## EXERCISE GOAL
An exact copy of every record below is needed, with the pictures left out.

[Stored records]
=== Section Start ===

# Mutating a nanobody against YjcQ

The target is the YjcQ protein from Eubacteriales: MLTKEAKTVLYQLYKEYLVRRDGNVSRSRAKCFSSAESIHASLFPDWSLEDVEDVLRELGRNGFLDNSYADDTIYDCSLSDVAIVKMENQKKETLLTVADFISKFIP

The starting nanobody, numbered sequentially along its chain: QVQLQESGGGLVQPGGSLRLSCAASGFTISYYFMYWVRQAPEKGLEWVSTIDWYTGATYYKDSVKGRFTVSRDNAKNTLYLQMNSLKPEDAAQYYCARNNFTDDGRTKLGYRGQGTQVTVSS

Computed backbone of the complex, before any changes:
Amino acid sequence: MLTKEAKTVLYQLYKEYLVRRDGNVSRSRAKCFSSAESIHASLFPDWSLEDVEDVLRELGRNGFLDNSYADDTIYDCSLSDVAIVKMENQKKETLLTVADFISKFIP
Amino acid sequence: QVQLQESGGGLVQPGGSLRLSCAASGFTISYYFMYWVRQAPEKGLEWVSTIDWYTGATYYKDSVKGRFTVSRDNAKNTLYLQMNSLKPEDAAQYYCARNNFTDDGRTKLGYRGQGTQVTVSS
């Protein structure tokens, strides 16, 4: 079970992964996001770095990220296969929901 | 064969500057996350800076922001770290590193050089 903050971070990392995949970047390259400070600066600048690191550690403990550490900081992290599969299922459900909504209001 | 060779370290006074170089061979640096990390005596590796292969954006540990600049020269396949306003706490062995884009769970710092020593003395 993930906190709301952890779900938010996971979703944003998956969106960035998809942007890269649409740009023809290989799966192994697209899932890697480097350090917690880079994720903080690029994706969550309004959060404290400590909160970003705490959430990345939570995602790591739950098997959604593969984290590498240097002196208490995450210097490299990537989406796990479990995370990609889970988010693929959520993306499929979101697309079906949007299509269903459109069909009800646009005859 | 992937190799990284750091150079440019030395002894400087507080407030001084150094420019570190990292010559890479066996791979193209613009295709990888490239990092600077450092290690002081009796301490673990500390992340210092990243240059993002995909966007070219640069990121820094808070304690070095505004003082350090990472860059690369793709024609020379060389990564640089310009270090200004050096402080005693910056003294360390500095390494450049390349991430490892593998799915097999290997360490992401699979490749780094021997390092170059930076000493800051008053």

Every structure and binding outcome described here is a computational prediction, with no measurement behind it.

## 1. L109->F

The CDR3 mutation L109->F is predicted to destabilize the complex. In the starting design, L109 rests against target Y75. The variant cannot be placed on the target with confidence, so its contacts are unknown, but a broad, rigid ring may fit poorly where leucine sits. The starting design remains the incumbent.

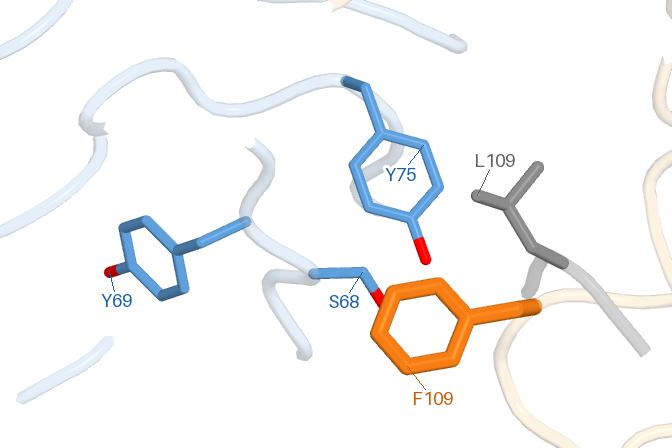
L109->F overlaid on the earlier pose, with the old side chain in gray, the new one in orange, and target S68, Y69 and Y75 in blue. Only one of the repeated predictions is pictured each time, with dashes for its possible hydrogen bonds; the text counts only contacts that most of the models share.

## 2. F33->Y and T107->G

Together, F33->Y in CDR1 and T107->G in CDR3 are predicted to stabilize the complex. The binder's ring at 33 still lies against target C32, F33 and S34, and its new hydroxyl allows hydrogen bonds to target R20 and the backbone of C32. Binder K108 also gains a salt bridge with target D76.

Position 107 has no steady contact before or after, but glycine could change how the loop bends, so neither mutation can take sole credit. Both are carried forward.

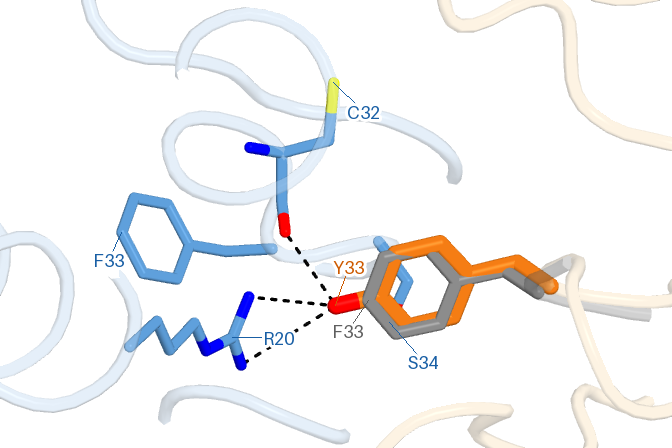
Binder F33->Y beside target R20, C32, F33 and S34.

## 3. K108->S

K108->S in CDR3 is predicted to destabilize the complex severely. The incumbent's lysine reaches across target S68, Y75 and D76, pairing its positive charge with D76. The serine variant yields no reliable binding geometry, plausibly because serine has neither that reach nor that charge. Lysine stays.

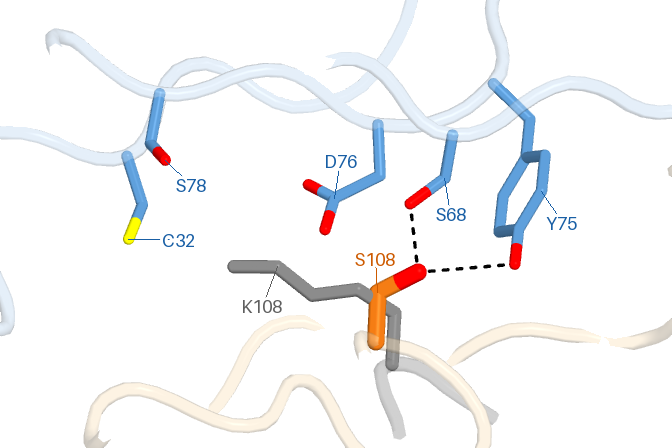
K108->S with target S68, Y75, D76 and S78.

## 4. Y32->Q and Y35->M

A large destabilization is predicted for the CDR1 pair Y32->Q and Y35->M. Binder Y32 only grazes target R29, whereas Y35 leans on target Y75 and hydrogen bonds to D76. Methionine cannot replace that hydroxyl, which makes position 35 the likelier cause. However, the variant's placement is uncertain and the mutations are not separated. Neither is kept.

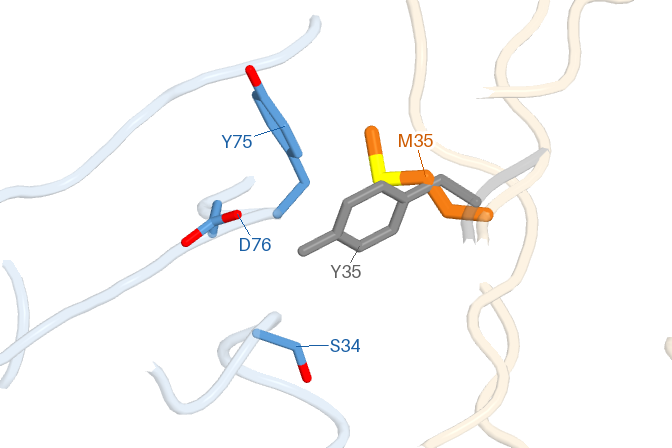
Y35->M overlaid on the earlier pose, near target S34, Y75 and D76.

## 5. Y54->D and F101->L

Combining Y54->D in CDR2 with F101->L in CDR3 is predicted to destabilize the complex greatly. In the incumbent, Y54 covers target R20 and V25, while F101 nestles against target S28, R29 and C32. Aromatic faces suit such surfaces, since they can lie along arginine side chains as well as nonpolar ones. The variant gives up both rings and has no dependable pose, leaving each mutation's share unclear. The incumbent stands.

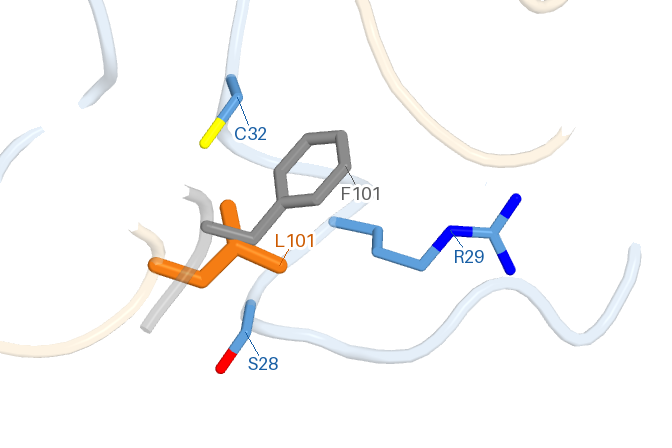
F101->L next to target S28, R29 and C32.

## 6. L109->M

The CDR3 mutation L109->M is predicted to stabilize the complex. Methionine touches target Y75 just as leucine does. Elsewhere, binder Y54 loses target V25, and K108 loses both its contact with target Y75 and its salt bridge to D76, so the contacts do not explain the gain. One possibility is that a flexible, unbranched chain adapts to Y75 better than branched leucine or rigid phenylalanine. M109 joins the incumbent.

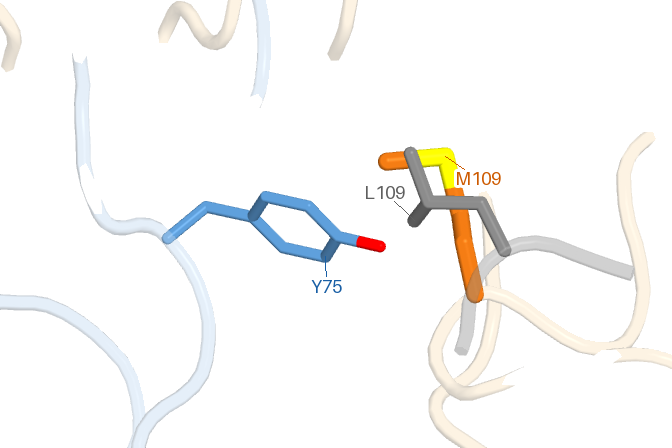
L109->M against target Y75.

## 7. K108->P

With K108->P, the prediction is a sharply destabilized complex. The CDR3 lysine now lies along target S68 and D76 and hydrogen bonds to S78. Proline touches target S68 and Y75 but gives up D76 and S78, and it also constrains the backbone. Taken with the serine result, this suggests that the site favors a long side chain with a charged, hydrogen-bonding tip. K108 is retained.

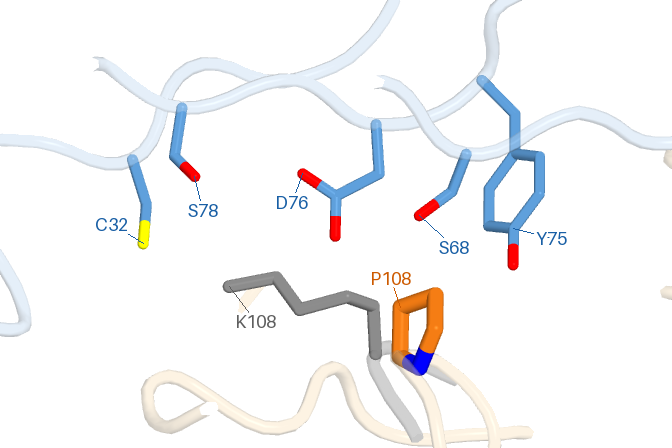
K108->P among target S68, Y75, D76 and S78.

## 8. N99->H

=== Section End ===

## TASK RESPONSE
# Mutating a nanobody against YjcQ

The target is the YjcQ protein from Eubacteriales: MLTKEAKTVLYQLYKEYLVRRDGNVSRSRAKCFSSAESIHASLFPDWSLEDVEDVLRELGRNGFLDNSYADDTIYDCSLSDVAIVKMENQKKETLLTVADFISKFIP

The starting nanobody, numbered sequentially along its chain: QVQLQESGGGLVQPGGSLRLSCAASGFTISYYFMYWVRQAPEKGLEWVSTIDWYTGATYYKDSVKGRFTVSRDNAKNTLYLQMNSLKPEDAAQYYCARNNFTDDGRTKLGYRGQGTQVTVSS

Computed backbone of the complex, before any changes:
Amino acid sequence: MLTKEAKTVLYQLYKEYLVRRDGNVSRSRAKCFSSAESIHASLFPDWSLEDVEDVLRELGRNGFLDNSYADDTIYDCSLSDVAIVKMENQKKETLLTVADFISKFIP
Amino acid sequence: QVQLQESGGGLVQPGGSLRLSCAASGFTISYYFMYWVRQAPEKGLEWVSTIDWYTGATYYKDSVKGRFTVSRDNAKNTLYLQMNSLKPEDAAQYYCARNNFTDDGRTKLGYRGQGTQVTVSS
């Protein structure tokens, strides 16, 4: 079970992964996001770095990220296969929901 | 064969500057996350800076922001770290590193050089 903050971070990392995949970047390259400070600066600048690191550690403990550490900081992290599969299922459900909504209001 | 060779370290006074170089061979640096990390005596590796292969954006540990600049020269396949306003706490062995884009769970710092020593003395 993930906190709301952890779900938010996971979703944003998956969106960035998809942007890269649409740009023809290989799966192994697209899932890697480097350090917690880079994720903080690029994706969550309004959060404290400590909160970003705490959430990345939570995602790591739950098997959604593969984290590498240097002196208490995450210097490299990537989406796990479990995370990609889970988010693929959520993306499929979101697309079906949007299509269903459109069909009800646009005859 | 992937190799990284750091150079440019030395002894400087507080407030001084150094420019570190990292010559890479066996791979193209613009295709990888490239990092600077450092290690002081009796301490673990500390992340210092990243240059993002995909966007070219640069990121820094808070304690070095505004003082350090990472860059690369793709024609020379060389990564640089310009270090200004050096402080005693910056003294360390500095390494450049390349991430490892593998799915097999290997360490992401699979490749780094021997390092170059930076000493800051008053």

Every structure and binding outcome described here is a computational prediction, with no measurement behind it.

## 1. L109->F

The CDR3 mutation L109->F is predicted to destabilize the complex. In the starting design, L109 rests against target Y75. The variant cannot be placed on the target with confidence, so its contacts are unknown, but a broad, rigid ring may fit poorly where leucine sits. The starting design remains the incumbent.

L109->F overlaid on the earlier pose, with the old side chain in gray, the new one in orange, and target S68, Y69 and Y75 in blue. Only one of the repeated predictions is pictured each time, with dashes for its possible hydrogen bonds; the text counts only contacts that most of the models share.

## 2. F33->Y and T107->G

Together, F33->Y in CDR1 and T107->G in CDR3 are predicted to stabilize the complex. The binder's ring at 33 still lies against target C32, F33 and S34, and its new hydroxyl allows hydrogen bonds to target R20 and the backbone of C32. Binder K108 also gains a salt bridge with target D76.

Position 107 has no steady contact before or after, but glycine could change how the loop bends, so neither mutation can take sole credit. Both are carried forward.

Binder F33->Y beside target R20, C32, F33 and S34.

## 3. K108->S

K108->S in CDR3 is predicted to destabilize the complex severely. The incumbent's lysine reaches across target S68, Y75 and D76, pairing its positive charge with D76. The serine variant yields no reliable binding geometry, plausibly because serine has neither that reach nor that charge. Lysine stays.

K108->S with target S68, Y75, D76 and S78.

## 4. Y32->Q and Y35->M

A large destabilization is predicted for the CDR1 pair Y32->Q and Y35->M. Binder Y32 only grazes target R29, whereas Y35 leans on target Y75 and hydrogen bonds to D76. Methionine cannot replace that hydroxyl, which makes position 35 the likelier cause. However, the variant's placement is uncertain and the mutations are not separated. Neither is kept.

Y35->M overlaid on the earlier pose, near target S34, Y75 and D76.

## 5. Y54->D and F101->L

Combining Y54->D in CDR2 with F101->L in CDR3 is predicted to destabilize the complex greatly. In the incumbent, Y54 covers target R20 and V25, while F101 nestles against target S28, R29 and C32. Aromatic faces suit such surfaces, since they can lie along arginine side chains as well as nonpolar ones. The variant gives up both rings and has no dependable pose, leaving each mutation's share unclear. The incumbent stands.

F101->L next to target S28, R29 and C32.

## 6. L109->M

The CDR3 mutation L109->M is predicted to stabilize the complex. Methionine touches target Y75 just as leucine does. Elsewhere, binder Y54 loses target V25, and K108 loses both its contact with target Y75 and its salt bridge to D76, so the contacts do not explain the gain. One possibility is that a flexible, unbranched chain adapts to Y75 better than branched leucine or rigid phenylalanine. M109 joins the incumbent.

L109->M against target Y75.

## 7. K108->P

With K108->P, the prediction is a sharply destabilized complex. The CDR3 lysine now lies along target S68 and D76 and hydrogen bonds to S78. Proline touches target S68 and Y75 but gives up D76 and S78, and it also constrains the backbone. Taken with the serine result, this suggests that the site favors a long side chain with a charged, hydrogen-bonding tip. K108 is retained.

K108->P among target S68, Y75, D76 and S78.

## 8. N99->H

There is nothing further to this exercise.